O projeto de lei do governo estabelece três grupos de alimentos: 18 itens com alíquota zero, como arroz, feijão, massas, café e leite; uma lista com tributação favorecida, reduzida em 60%, onde estão carnes, queijos, bolachas, sucos, óleos, tapioca e sal; e os demais alimentos, com alíquota-padrão (26,5%), como os ultraprocessados e salmão.

Para determinar onde cada produto ficará inserido, o governo estudou a tributação atual e o valor nutricional, além do peso de cada um na arrecadação. Se as carnes ficarem com alíquota zerada, como defende a bancada ruralista, a alíquota-padrão terá que aumentar para 27,1% para manter a atual arrecadação.

Segundo Galassi, houve divergência nessa conta durante as reuniões entre os técnicos da iniciativa privada, da Sert e da Receita. Para a Abras, o valor que o governo arrecadará com os produtos vendidos em supermercados - alimentícios, higiene, limpeza e bebidas - está subestimado em R$ 74 bilhões, o que abre espaço para zerar a alíquota das carnes e outros produtos sem alterar a alíquota-padrão. “Temos convicção de que, se colocarem as proteínas na cesta básica nacional, não haverá nenhuma preocupação de redução de carga tributária”, diz.

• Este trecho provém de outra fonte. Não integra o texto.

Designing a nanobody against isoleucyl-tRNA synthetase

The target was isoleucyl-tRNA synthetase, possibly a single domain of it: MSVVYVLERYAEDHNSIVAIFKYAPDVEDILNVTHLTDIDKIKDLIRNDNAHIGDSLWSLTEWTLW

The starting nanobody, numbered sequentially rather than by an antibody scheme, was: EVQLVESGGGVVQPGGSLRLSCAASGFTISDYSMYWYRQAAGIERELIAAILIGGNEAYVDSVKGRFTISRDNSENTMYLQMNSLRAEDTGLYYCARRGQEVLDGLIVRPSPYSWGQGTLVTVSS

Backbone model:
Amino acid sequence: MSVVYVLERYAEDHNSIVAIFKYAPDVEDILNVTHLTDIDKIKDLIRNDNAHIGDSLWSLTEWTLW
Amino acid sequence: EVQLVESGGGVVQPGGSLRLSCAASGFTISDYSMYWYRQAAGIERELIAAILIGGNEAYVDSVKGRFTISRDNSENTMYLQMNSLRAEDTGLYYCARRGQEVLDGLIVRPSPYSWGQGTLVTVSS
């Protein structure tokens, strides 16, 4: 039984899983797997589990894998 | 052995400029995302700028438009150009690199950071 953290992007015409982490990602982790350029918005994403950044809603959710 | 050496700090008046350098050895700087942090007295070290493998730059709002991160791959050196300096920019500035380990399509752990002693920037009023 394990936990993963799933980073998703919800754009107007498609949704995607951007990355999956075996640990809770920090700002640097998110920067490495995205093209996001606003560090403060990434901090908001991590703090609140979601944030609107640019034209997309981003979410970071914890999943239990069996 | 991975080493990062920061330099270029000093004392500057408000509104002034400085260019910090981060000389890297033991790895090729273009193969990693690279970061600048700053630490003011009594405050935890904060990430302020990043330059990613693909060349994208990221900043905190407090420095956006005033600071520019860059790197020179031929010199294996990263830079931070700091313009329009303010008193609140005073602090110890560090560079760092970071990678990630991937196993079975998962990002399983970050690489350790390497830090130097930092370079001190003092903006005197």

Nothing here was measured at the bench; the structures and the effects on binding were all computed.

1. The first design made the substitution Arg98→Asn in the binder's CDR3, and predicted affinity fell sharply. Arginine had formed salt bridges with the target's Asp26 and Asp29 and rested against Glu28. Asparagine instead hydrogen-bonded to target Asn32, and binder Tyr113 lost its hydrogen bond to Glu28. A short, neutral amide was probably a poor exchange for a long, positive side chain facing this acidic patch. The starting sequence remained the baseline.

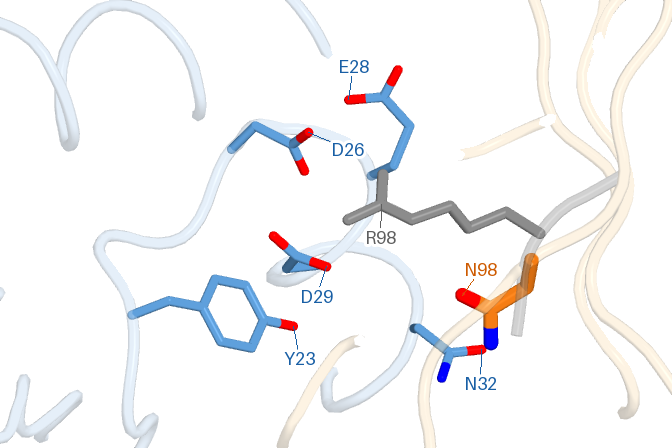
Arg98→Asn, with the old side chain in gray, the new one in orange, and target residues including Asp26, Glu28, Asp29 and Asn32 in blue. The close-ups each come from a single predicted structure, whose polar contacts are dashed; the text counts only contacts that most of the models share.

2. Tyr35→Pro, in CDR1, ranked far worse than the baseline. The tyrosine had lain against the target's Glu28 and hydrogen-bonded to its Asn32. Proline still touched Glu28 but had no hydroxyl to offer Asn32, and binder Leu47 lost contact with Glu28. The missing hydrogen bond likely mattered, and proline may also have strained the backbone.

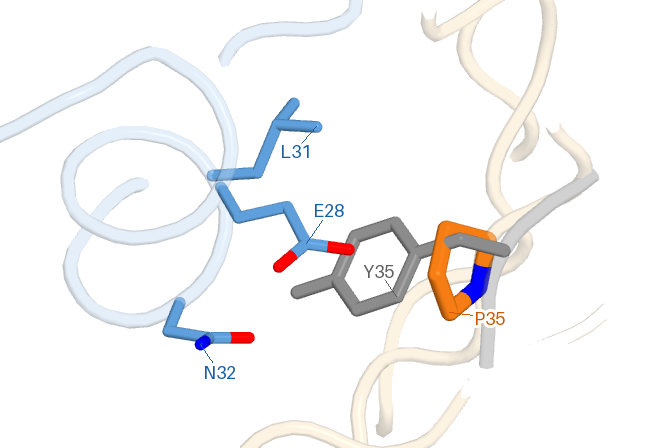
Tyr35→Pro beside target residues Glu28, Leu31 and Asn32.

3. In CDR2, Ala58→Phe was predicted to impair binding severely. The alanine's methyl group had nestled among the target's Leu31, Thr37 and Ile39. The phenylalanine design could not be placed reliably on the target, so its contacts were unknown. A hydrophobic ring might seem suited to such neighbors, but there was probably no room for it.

A Abras usou a base nacional de vendas dos supermercados em 2023 para calcular o peso de cada grupo de alimentos no consumo e, consequentemente, na arrecadação. Já a Sert teria adotado a Pesquisa de Orçamentos Familiares (POF) 2017-2018, do Instituto Brasileiro de Geografia e Estatística (IBGE), em que os entrevistados declaram quanto consomem de cada item. Segundo dados aos quais o Valor teve acesso, a Receita se baseou nas notas fiscais de entrada dos produtos - o que não considera eventuais benefícios tributários da loja.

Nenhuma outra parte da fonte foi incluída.